The visuals for the show are a respectable effort by J.C. Staff, the soundtrack hits a home run during the climactic scene, and the use of the Mr. Big song “Colorado Bulldog” for the closer is a quite interesting choice. What will likely catch viewer attention the most, though, is the way the episode takes certain concepts that are widely-used in anime - such as the seemingly perfect girl - and utterly shatters them. Making a double-length first episode is also an extremely unusual move.
The result here is a curious mix of deadly serious realism and blatant otaku bait, each of which interferes the appeal on the other rather than complementing each other. Despite that, if the mystery content in future episodes even comes close to matching what is seen here, then this will be a hard series to ignore.
Uta no Prince-sama
Rating: 2.5 (of 5)
Review: Haruka Nanami wants to be a composer so that she can write a song for an idol whose music helped her at a critical point in her life, but she almost gets off to a bad start when an act of kindness causes her to be late for her entrance exam at the prestigious Saotome Academy music school.
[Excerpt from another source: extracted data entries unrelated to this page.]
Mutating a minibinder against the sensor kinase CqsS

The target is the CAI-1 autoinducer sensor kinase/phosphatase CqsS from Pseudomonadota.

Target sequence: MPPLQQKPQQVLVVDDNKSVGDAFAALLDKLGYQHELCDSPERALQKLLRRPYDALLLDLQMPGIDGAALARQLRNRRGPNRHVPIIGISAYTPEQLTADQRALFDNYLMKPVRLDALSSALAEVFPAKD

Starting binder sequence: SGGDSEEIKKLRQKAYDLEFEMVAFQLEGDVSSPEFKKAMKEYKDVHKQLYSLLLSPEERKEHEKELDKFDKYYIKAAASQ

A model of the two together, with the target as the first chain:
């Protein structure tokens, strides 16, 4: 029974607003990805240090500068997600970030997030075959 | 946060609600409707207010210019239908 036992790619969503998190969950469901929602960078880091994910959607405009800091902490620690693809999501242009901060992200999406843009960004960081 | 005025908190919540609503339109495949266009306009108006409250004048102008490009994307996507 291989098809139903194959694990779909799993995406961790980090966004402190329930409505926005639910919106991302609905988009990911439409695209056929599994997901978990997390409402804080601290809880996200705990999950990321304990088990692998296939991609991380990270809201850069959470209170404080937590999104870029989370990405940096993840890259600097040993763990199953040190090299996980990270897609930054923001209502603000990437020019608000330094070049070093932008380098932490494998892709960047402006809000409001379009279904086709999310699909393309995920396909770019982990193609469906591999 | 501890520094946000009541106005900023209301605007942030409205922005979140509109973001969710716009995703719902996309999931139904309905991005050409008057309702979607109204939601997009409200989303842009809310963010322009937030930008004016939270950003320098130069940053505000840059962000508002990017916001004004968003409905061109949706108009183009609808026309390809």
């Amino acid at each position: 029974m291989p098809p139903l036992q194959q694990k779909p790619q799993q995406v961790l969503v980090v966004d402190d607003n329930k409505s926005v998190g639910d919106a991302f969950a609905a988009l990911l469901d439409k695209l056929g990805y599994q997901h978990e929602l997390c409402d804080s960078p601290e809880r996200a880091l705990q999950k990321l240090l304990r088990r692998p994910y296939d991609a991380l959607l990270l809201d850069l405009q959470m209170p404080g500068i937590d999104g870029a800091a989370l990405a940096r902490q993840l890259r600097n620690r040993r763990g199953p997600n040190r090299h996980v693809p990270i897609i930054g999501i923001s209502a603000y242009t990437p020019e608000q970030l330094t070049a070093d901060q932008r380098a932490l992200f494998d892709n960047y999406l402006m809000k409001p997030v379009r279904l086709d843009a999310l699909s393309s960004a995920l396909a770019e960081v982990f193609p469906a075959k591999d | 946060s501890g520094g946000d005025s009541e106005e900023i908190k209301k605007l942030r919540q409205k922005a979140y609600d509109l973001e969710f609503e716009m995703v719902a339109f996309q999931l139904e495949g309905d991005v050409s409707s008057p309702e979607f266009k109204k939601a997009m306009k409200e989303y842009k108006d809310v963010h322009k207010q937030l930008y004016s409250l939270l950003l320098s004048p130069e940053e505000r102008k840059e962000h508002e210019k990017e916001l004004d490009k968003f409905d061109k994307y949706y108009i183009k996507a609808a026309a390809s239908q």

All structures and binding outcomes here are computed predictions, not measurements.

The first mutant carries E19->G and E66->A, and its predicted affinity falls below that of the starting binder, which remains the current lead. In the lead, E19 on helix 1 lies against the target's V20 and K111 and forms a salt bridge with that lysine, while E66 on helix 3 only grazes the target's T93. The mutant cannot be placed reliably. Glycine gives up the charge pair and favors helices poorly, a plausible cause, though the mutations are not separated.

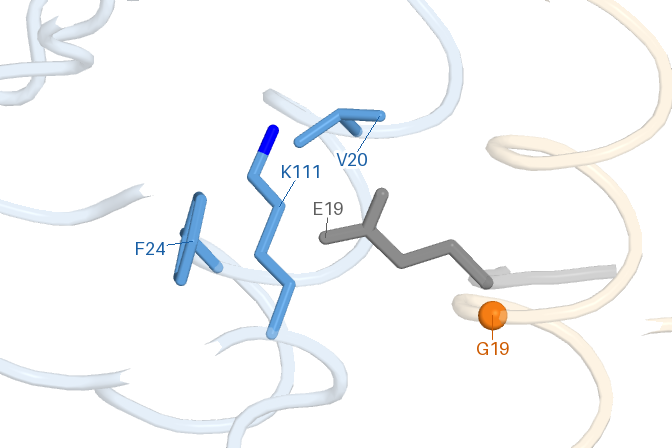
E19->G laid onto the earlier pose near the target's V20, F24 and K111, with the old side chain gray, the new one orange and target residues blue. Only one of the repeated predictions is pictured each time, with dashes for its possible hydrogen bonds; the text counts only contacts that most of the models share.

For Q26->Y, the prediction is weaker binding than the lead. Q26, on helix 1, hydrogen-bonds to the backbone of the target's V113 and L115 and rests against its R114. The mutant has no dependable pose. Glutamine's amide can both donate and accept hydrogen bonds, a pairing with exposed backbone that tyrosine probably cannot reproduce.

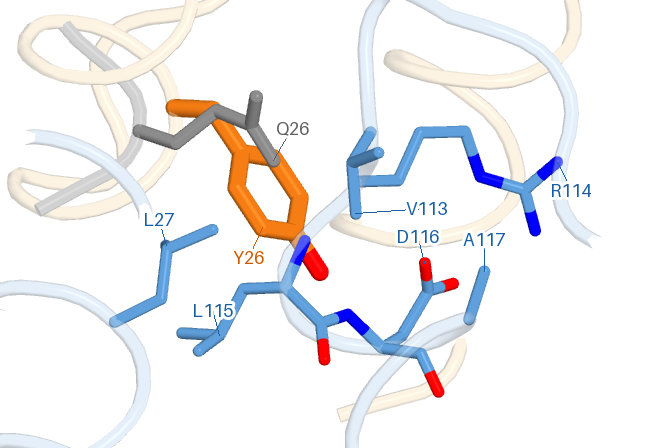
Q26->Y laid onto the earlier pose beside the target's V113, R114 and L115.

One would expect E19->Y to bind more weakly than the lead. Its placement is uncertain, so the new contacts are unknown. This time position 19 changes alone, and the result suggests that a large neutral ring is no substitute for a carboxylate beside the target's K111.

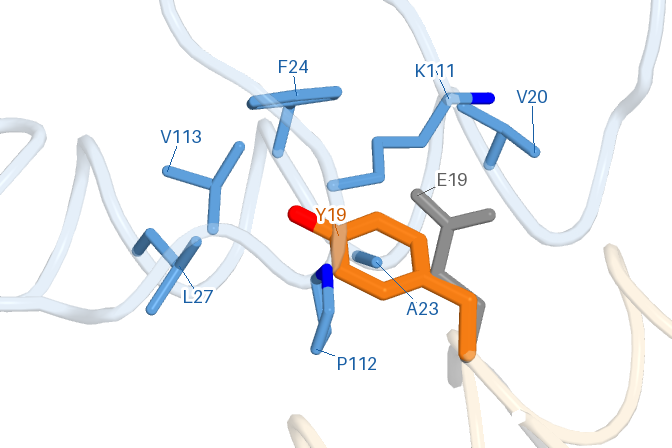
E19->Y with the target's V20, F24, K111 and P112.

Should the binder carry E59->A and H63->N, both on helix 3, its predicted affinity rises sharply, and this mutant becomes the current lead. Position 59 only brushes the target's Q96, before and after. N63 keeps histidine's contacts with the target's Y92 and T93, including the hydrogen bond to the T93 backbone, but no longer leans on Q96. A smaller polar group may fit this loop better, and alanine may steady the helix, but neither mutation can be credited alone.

Two princely guys manage to stall the gate guards who aren't going to let her in until someone on a security camera notices and allows her an exception. Months later she's actually on campus as a student and quickly has encounters both with her saviors from earlier and with several other dashing guys, too. The one who most throws her for a loop, though, is the one she encounters in the garden at night while chasing down a thieving cat.
Several strikingly handsome guys, all with cookie-cutter hair styles and personality combinations and all playing nice with the heroine? Yep, this is this season's entry in the “reverse harem” subgenre. Its setting at a music school and the array of guys is distinctly reminiscent of La Corda d'Oro, although this one seems to be playing straight rather than mixing in magic and fairies. In fact, the only way in which this one distinguishes itself is that the Headmaster at Saotome Academy is a fruitcake and Haruka's homeroom teacher is a transvestite idol. (All of the teachers and the Headmaster are past or present idols, apparently.) The series does have some good production values in its artistry (although the weird coloring effect on Haruka's eyes might make one think that she is blind) and an excellent insert song, but the ambitiously-animated boy band dance number at the beginning looks a little awkward.
While there's nothing overtly wrong about this first episode, there is nothing all that special about it, either. Those not normally into this kind of fare are unlikely to find any appeal here.
Uta no Prince-Sama is available streaming on NicoNico.